Families with a migration background provide another example of the smallholders’ hunger for land. One couple (born in 1872 and 1881) had lived for a long time in the United States where the husband worked as a tailor. After their return to Finland in 1910, they settled into a tenant farm of 42 hectares and bought it in 1919. By the mid-1920s they had more than doubled the farm’s arable land from 7 to 17 hectares. In another family, the husband had worked in Canada and the United States as a lumber jack and a sawmill worker. After his return to Finland, he was gradually able to acquire landed property. In 1906, he and his wife first bought a right of tenancy, and in 1916 their tenant farm was emancipated.

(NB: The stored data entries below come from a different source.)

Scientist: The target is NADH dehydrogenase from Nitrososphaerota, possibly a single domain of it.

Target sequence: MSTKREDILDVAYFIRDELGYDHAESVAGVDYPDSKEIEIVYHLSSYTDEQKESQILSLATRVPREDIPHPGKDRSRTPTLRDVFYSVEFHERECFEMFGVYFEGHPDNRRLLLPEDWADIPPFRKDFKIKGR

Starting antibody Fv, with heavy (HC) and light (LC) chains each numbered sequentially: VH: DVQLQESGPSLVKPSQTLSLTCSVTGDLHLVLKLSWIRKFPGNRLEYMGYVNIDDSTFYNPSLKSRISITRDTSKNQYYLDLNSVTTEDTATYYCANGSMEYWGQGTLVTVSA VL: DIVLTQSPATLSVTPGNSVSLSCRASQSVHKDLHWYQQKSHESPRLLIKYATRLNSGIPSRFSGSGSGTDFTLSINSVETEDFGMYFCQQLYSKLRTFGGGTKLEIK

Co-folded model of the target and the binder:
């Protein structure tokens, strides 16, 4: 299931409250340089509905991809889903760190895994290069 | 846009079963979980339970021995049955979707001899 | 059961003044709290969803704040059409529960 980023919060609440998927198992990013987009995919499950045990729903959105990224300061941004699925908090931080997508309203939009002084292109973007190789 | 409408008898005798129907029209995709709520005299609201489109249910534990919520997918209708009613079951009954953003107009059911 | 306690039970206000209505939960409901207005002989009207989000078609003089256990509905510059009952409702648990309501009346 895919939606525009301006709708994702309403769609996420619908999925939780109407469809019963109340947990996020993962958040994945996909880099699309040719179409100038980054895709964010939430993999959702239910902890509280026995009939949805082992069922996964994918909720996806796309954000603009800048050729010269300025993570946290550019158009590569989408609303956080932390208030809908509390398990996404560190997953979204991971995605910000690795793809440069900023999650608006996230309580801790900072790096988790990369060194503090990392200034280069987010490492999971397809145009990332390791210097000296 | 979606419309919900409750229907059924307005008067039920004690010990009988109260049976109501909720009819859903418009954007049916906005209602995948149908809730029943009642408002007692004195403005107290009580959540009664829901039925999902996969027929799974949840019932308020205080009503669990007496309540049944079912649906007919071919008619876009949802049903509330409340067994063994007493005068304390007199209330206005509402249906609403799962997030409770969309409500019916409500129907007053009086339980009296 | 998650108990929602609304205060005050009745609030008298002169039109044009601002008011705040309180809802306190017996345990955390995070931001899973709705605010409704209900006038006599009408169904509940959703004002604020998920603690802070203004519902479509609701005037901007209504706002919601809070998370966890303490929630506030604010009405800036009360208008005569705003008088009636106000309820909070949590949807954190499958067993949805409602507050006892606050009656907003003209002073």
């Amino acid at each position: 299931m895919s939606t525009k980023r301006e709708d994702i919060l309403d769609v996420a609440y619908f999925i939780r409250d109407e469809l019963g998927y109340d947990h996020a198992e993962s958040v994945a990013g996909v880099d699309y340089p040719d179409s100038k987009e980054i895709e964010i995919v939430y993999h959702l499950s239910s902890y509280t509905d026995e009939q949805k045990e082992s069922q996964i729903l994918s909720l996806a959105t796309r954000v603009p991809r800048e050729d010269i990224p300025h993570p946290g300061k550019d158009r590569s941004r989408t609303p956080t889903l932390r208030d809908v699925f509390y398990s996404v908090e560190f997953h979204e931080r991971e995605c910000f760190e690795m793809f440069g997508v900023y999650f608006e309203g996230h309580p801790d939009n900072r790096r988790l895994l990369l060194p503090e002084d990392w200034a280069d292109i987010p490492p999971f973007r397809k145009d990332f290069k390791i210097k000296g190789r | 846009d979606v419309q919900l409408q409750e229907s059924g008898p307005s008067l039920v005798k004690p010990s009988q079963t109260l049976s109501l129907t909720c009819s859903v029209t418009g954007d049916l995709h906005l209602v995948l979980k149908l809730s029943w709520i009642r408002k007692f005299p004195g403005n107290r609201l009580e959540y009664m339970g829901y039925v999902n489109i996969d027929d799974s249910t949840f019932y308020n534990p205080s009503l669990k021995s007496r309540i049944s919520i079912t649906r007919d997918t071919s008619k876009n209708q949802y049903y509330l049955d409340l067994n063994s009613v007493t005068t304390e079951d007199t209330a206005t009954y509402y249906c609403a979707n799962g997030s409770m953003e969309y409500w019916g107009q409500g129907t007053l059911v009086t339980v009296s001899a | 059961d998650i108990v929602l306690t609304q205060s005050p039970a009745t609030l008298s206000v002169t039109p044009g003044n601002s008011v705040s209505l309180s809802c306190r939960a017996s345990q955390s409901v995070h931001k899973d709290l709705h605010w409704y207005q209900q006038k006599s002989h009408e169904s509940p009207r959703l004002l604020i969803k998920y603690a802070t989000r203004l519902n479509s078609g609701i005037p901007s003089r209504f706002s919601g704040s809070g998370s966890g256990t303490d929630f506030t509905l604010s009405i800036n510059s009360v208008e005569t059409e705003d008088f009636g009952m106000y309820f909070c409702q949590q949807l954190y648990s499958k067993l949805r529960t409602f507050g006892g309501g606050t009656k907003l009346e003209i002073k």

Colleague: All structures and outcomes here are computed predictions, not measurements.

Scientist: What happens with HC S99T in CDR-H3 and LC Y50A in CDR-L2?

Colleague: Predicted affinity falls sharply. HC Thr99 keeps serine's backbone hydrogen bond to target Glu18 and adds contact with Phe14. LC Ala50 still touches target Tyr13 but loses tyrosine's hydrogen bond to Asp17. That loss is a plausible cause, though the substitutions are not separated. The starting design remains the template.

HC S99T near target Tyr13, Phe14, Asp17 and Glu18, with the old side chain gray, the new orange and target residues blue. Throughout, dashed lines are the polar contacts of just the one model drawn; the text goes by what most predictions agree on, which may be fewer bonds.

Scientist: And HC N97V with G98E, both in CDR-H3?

Some years later, they more than doubled the total area to 42 hectares.69 It is probably not surprising that families with experiences of migration had acquired the resources to become landowners; moreover, they were willing to raise their status by joining a farming development program.

Owning land was not enough. The farm needed to be self-sufficient and either free of debt or with the debt under control. Emigration was actually often a conscious attempt to stick to the land. Marta’s husband emigrated to Canada in order to earn money to pay their debts. In the short life story written by Marta, landowning is ascribed a pivotal role. She depicts the tenant farm where she was born and relates how her parents bought land. Moreover, she also emphasizes how she and her husband worked hard when they acquired this piece of land. In her life story, the focus is clearly on the tenant farm.70 Collective conventions form life writing and writing a life story is a way of organizing and making sense of experiences.71 Marta’s other texts, her answers to questionnaires, also emphasize the work on the farm and, eventually, the love for the land.72 The short life story reveals that the key topics are related to the small farm, for which Marta carried responsibility. Like other forms of life writing, this text bears value.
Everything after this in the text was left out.